## [TASK DETAILS]
Would you reproduce, without any alteration, the lines from the opening line of the entries through the line that has "A model of the" in it?

Source data
# # # #

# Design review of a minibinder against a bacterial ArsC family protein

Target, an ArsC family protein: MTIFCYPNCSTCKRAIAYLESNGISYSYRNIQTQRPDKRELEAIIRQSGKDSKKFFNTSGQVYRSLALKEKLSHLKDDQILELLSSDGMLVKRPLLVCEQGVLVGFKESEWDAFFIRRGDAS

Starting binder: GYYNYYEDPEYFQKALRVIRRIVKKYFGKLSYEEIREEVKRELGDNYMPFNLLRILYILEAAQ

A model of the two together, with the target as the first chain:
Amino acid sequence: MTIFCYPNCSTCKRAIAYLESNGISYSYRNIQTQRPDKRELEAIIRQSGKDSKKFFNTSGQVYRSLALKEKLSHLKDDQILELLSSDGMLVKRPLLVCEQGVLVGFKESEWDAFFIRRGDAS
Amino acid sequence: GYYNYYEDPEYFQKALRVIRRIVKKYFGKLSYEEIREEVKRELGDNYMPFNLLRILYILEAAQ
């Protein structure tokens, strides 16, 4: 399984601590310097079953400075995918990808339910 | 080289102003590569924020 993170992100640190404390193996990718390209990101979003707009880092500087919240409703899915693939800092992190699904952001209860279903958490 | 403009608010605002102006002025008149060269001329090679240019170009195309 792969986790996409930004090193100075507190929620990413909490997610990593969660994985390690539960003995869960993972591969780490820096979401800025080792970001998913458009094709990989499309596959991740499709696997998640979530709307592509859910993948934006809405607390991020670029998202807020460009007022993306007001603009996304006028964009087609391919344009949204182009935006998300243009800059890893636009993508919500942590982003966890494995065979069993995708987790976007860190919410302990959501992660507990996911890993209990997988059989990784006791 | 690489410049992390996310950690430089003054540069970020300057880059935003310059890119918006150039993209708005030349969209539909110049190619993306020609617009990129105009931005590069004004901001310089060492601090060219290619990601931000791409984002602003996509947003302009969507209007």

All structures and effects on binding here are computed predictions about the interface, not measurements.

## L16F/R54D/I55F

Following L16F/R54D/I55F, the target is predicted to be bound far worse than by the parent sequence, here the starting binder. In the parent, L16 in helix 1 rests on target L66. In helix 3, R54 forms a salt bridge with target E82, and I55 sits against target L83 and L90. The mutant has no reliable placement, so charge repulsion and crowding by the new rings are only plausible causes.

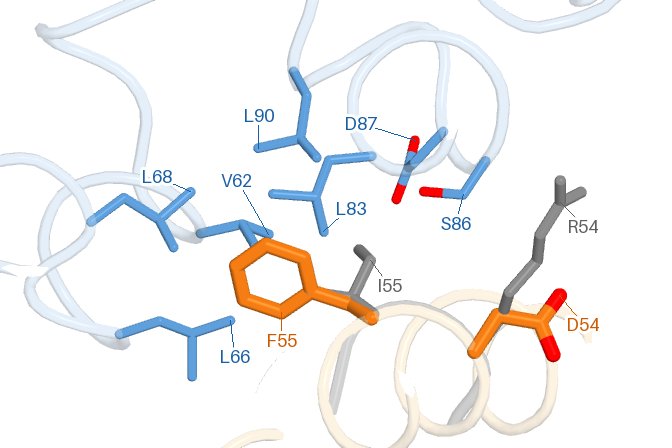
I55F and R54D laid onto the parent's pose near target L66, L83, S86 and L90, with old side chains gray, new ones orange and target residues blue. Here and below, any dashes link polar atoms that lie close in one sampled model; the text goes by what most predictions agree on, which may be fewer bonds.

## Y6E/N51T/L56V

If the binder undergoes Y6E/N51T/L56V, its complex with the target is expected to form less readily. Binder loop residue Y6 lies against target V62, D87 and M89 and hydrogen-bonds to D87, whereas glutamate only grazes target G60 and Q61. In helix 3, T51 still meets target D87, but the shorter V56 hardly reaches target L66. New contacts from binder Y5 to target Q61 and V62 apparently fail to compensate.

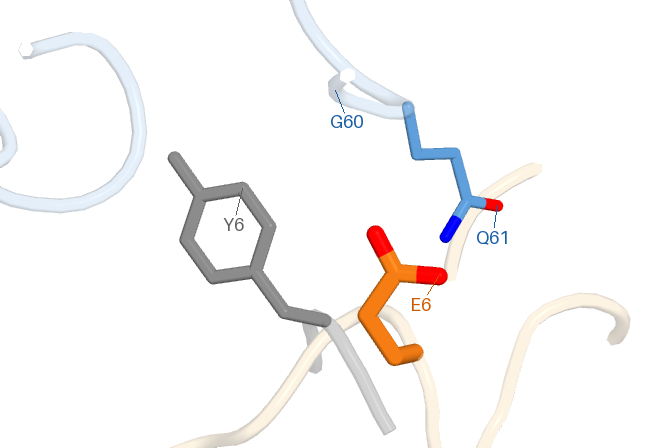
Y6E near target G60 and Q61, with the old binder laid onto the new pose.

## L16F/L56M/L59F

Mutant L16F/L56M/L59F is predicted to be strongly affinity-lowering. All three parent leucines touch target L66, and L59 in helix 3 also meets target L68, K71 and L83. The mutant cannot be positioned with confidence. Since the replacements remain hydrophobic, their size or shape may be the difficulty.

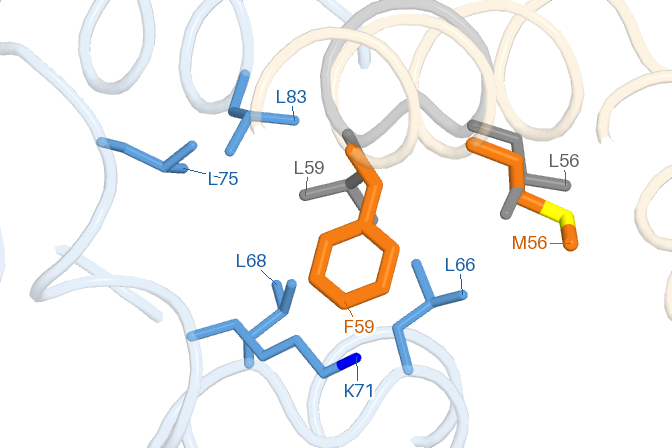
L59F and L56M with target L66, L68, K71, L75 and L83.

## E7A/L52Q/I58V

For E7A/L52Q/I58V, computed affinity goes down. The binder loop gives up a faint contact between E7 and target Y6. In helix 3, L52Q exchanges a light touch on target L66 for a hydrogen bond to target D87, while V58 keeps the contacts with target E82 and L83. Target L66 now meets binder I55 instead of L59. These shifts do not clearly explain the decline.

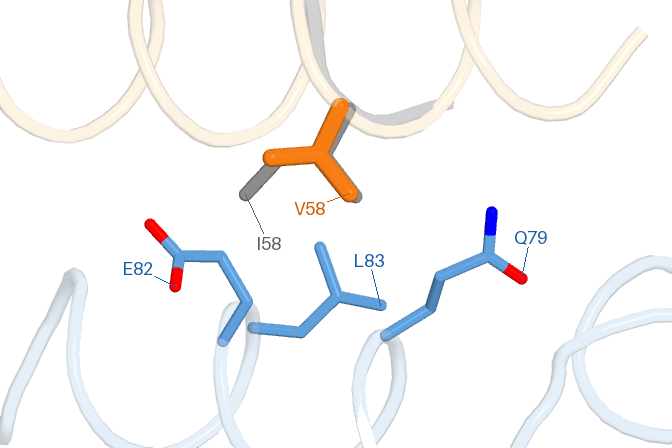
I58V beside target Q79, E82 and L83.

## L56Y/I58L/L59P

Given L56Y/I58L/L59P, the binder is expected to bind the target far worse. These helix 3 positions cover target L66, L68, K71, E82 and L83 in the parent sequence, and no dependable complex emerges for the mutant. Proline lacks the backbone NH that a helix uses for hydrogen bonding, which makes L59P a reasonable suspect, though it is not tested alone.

# # # #

## [OUTPUT]
# Design review of a minibinder against a bacterial ArsC family protein

Target, an ArsC family protein: MTIFCYPNCSTCKRAIAYLESNGISYSYRNIQTQRPDKRELEAIIRQSGKDSKKFFNTSGQVYRSLALKEKLSHLKDDQILELLSSDGMLVKRPLLVCEQGVLVGFKESEWDAFFIRRGDAS

Starting binder: GYYNYYEDPEYFQKALRVIRRIVKKYFGKLSYEEIREEVKRELGDNYMPFNLLRILYILEAAQ

A model of the two together, with the target as the first chain:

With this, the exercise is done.